None of us thought she had so little time, but I see now that Nuala sensed it. The poem continues:

She was already loosened like long hair,
Poured out like fallen rain,
Shared like a limitless supply.

Nuala declined chemotherapy knowing, after that week in Clare, she could not tolerate hospitals and staying in bed. Instead, in a wheelchair, she went to Paris, Madrid for the Prado, back to New York to say goodbye, Berlin for the opera, and Sicily with her sisters and brother, and her beloved, John. She died in Dublin a few days after that last trip. It was almost three months to the day when John and I had sat with her in the emergency room at New York Hospital.

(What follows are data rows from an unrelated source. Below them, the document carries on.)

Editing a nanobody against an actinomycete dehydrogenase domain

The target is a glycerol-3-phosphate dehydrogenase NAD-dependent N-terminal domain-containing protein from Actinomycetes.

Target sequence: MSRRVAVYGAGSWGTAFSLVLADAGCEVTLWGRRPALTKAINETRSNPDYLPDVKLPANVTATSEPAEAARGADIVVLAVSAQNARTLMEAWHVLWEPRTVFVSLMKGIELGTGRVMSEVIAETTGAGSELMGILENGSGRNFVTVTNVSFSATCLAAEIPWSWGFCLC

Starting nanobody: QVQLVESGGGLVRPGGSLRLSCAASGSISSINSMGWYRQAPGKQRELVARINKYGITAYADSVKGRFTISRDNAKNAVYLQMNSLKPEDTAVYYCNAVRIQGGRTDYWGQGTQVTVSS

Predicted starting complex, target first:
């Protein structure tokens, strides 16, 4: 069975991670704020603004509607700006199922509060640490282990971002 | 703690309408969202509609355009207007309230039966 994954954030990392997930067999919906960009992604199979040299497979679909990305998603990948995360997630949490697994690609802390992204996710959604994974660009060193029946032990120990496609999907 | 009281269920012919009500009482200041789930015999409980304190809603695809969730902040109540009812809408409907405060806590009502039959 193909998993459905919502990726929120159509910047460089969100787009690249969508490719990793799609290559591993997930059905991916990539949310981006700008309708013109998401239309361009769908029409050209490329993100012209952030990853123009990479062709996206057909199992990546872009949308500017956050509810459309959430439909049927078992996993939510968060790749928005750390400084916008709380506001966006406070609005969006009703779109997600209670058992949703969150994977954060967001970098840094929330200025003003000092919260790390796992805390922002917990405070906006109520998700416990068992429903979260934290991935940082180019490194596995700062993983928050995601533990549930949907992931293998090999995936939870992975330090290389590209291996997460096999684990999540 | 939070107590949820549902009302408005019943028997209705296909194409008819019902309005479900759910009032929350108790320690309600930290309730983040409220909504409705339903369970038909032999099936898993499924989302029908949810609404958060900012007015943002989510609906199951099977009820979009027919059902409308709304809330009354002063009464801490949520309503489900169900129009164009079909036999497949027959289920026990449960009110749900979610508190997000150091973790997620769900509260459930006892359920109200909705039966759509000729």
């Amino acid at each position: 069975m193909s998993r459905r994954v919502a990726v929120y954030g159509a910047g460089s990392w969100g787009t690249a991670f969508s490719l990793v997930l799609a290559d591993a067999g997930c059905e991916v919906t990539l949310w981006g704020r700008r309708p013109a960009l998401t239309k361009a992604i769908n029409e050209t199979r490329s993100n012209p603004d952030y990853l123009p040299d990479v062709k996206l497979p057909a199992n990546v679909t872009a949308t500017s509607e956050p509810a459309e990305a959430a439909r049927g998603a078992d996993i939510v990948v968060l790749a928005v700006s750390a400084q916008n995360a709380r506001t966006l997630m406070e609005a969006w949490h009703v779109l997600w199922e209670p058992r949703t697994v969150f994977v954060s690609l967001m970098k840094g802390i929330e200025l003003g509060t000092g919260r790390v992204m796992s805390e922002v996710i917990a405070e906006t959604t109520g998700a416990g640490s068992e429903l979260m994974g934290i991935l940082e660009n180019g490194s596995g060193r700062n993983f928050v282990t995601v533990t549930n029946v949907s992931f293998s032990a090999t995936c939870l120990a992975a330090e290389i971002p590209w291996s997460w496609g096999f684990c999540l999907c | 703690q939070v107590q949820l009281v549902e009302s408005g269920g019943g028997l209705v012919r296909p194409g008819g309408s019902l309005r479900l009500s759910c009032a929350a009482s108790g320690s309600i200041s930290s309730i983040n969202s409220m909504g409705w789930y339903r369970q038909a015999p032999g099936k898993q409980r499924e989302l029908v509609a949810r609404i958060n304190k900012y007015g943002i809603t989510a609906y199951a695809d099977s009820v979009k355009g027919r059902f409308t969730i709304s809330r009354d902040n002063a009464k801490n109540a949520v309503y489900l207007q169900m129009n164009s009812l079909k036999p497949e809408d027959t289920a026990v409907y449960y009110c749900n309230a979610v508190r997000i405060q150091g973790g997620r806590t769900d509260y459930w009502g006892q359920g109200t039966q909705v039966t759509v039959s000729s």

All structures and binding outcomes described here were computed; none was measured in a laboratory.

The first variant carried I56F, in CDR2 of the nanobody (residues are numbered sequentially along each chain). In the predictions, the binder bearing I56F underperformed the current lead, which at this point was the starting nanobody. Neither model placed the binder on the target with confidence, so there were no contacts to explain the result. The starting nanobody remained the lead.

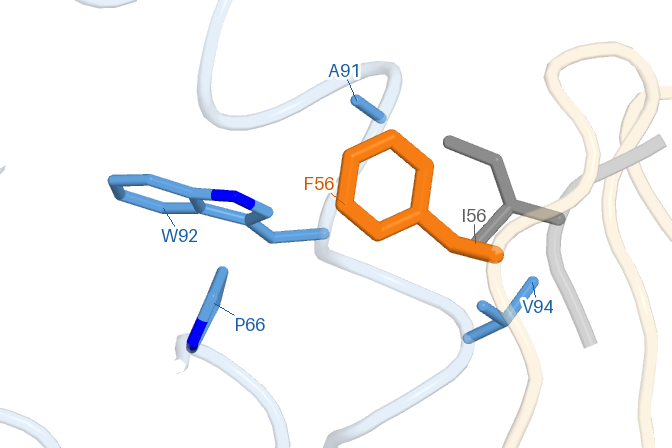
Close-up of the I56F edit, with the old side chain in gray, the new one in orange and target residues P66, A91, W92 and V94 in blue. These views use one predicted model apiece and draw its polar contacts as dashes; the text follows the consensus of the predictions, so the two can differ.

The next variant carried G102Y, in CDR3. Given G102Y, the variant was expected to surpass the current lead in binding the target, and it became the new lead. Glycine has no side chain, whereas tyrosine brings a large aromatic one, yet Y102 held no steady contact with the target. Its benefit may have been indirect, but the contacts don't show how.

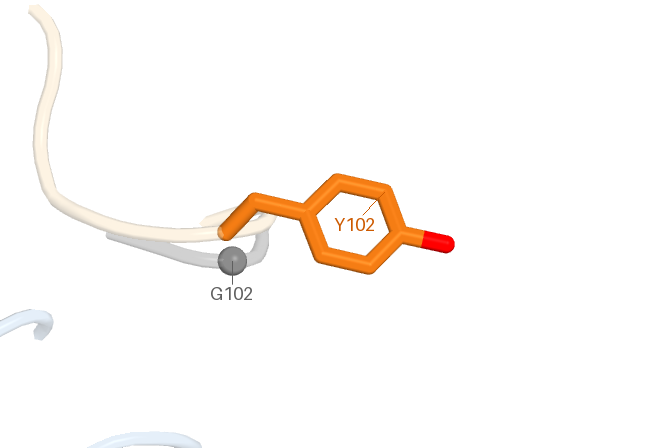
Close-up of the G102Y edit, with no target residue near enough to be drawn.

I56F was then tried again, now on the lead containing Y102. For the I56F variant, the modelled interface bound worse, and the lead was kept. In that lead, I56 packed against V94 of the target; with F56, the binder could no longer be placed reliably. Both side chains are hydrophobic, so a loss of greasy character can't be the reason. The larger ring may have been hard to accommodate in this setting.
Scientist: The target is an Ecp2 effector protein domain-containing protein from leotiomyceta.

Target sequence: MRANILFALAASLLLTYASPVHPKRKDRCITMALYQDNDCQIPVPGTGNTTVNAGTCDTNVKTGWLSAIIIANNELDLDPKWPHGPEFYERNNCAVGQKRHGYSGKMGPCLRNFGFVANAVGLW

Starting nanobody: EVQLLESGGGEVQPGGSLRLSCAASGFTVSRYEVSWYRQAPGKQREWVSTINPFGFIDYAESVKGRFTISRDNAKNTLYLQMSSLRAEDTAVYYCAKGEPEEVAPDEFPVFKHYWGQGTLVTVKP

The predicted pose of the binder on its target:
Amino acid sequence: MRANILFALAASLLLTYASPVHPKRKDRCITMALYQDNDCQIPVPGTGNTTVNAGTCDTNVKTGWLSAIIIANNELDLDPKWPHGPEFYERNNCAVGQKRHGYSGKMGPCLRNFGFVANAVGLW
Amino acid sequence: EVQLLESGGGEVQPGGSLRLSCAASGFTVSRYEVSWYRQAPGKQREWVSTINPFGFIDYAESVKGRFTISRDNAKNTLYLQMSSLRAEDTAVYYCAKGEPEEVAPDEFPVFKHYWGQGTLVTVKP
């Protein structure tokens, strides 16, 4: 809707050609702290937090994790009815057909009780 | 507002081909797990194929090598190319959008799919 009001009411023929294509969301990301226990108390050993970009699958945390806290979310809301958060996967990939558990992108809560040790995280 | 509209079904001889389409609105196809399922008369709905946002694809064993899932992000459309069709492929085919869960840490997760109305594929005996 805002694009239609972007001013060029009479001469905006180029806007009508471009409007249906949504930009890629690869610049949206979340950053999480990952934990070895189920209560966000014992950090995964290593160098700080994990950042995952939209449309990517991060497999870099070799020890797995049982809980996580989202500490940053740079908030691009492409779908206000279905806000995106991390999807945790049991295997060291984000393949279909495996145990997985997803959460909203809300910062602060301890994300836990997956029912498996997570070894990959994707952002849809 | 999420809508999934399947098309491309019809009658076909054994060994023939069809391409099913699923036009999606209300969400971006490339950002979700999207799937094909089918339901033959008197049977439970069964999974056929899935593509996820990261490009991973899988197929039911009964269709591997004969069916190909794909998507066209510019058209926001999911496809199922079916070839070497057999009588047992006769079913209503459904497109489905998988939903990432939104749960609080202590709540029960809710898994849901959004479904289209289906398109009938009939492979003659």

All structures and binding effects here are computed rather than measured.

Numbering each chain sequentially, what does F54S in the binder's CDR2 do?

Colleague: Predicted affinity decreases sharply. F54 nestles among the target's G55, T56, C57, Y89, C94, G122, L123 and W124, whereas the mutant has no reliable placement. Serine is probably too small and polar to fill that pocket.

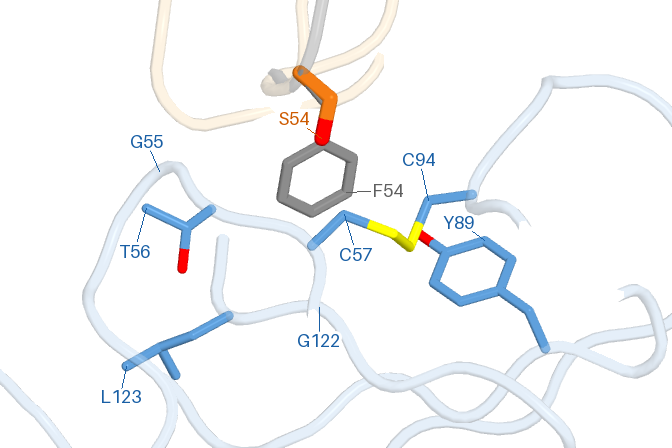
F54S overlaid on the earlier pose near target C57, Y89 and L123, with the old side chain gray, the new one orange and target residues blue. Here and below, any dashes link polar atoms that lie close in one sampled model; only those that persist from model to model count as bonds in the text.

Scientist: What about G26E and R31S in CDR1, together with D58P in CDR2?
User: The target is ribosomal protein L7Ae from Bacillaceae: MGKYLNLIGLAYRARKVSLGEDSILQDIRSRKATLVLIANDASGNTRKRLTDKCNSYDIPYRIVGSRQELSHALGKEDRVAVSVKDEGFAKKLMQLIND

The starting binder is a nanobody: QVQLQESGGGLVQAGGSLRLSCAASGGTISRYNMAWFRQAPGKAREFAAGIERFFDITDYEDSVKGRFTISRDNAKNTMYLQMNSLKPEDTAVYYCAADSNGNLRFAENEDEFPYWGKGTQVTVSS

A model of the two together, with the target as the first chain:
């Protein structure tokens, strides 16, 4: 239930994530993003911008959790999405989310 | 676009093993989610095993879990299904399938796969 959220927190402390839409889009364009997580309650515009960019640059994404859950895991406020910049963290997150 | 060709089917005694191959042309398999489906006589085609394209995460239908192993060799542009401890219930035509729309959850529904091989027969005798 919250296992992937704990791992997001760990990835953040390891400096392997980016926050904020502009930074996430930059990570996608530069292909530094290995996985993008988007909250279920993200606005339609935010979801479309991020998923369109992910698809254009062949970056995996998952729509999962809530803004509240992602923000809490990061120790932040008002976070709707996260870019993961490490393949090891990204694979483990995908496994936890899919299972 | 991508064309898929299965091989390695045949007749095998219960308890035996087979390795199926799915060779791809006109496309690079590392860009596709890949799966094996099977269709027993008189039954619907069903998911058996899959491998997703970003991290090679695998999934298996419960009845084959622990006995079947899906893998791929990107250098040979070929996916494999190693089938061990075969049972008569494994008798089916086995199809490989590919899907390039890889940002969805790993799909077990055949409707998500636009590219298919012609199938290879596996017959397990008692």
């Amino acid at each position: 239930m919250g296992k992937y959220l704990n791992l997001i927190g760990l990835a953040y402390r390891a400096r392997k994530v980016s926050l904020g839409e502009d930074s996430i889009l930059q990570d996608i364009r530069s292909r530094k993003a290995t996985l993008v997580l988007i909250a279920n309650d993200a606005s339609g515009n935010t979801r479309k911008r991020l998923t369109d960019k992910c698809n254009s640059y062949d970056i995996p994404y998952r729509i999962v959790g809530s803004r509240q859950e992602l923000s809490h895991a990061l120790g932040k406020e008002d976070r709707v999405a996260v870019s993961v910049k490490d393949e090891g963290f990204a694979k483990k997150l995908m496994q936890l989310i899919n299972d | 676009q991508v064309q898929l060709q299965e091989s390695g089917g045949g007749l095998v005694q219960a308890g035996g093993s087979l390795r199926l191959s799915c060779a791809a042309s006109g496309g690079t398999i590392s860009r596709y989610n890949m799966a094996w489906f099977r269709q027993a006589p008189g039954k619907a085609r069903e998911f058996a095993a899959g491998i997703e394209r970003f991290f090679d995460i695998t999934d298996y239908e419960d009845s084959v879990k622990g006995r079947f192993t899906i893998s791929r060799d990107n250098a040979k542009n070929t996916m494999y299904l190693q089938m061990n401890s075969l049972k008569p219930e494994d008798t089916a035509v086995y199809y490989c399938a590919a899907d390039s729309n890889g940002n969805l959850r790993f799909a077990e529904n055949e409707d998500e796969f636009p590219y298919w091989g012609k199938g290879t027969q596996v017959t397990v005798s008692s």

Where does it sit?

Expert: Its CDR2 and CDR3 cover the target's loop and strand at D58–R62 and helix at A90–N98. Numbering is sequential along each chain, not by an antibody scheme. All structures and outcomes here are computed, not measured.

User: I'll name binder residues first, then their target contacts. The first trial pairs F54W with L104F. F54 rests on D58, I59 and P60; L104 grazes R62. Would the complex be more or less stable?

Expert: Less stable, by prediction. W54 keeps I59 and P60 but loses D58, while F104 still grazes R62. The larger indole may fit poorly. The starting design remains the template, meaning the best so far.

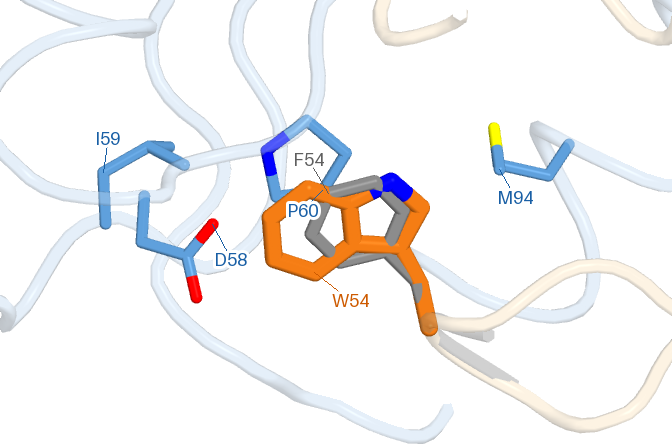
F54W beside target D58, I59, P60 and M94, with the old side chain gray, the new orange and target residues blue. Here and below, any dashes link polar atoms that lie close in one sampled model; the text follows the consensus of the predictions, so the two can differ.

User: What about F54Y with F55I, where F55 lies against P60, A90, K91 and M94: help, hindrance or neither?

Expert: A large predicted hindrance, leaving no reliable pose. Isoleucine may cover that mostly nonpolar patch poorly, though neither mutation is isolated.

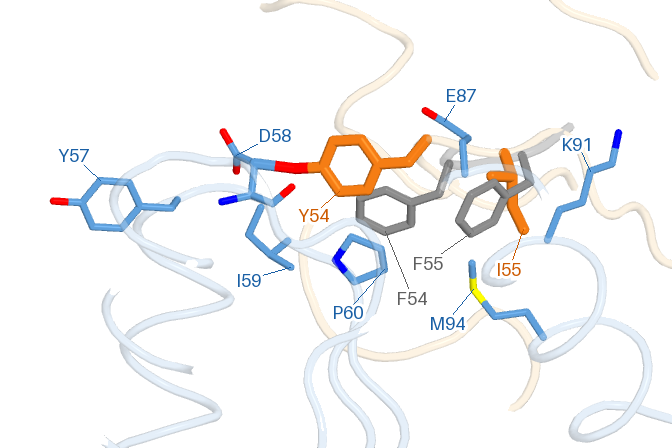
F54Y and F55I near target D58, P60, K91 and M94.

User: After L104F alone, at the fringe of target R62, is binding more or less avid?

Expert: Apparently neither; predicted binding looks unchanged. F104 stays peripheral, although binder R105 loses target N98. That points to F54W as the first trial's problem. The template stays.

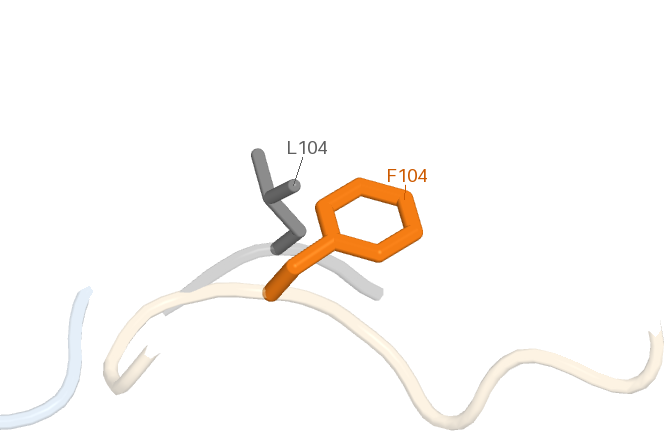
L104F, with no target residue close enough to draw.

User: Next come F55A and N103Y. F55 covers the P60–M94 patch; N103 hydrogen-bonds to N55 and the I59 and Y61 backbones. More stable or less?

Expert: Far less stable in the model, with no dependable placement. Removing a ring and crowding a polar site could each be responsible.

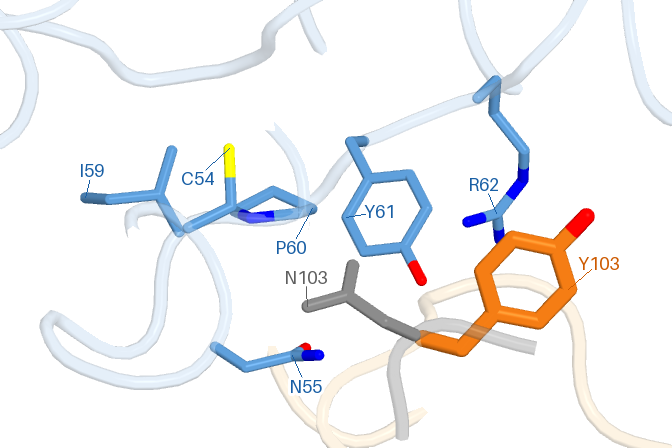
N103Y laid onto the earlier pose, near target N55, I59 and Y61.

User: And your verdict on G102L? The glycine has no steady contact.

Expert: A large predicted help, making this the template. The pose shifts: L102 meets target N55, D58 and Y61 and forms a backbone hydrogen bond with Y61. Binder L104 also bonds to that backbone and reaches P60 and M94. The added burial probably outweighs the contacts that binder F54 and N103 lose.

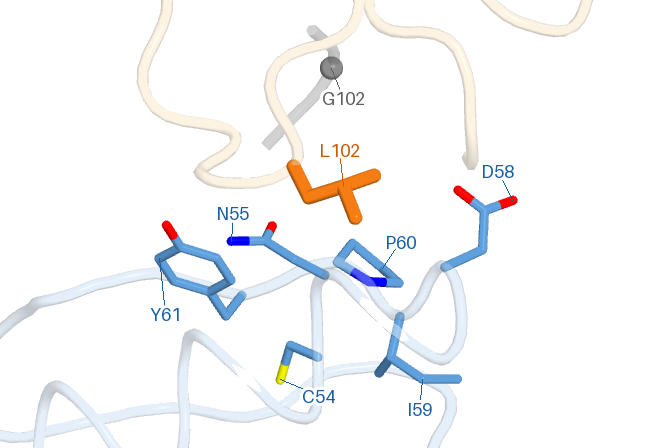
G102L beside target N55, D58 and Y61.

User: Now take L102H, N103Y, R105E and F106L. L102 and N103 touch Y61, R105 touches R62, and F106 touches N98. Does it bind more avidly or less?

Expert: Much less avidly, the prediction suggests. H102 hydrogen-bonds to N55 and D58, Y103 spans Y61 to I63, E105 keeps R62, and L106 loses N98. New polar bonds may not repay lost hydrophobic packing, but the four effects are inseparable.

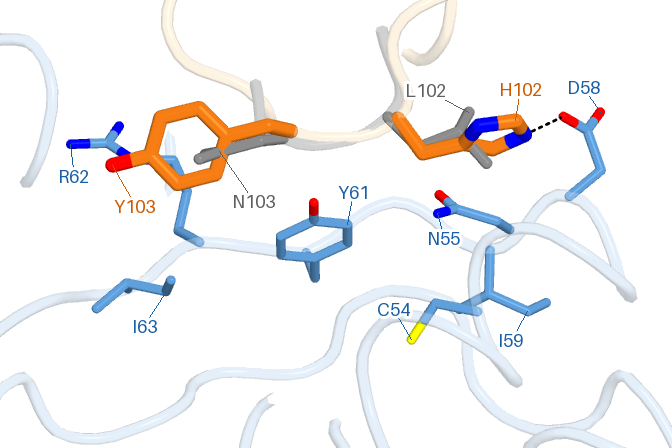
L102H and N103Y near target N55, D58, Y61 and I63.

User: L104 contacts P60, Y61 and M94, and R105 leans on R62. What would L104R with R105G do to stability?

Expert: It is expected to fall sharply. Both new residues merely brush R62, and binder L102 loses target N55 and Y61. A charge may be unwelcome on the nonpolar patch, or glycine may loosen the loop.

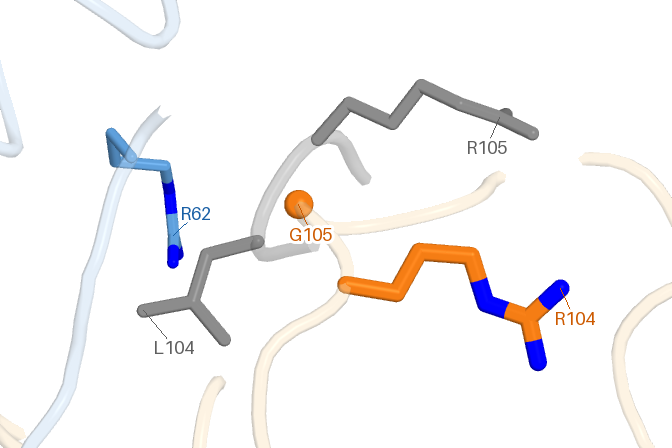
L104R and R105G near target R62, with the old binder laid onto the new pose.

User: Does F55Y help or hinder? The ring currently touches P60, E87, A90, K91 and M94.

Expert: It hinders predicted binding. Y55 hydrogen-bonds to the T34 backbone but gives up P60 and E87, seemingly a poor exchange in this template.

When I left Clare, I pinned a note on the marked up book of Rilke poems. I thanked Nuala for letting me come to her and quoted another poem we both knew well: 

Who knows? Perhaps the same
bird echoed through both of us
yesterday, separate, in the evening …

I didn’t fully know what I meant when I left the note, except to say that we could experience the same thing, like Rilke’s bird, while apart — and that meant we were separate but not distant. That  experiencing the same loved thing joins us, each to the other.

As it is, I think and think of her.

But it occurs to me now that it is Nuala, and the memory of her, that echoes through us, like birdsong.  Her memory is here — separate, in each of us — even as she is, tonight, in the library, a shared love -– our common thought.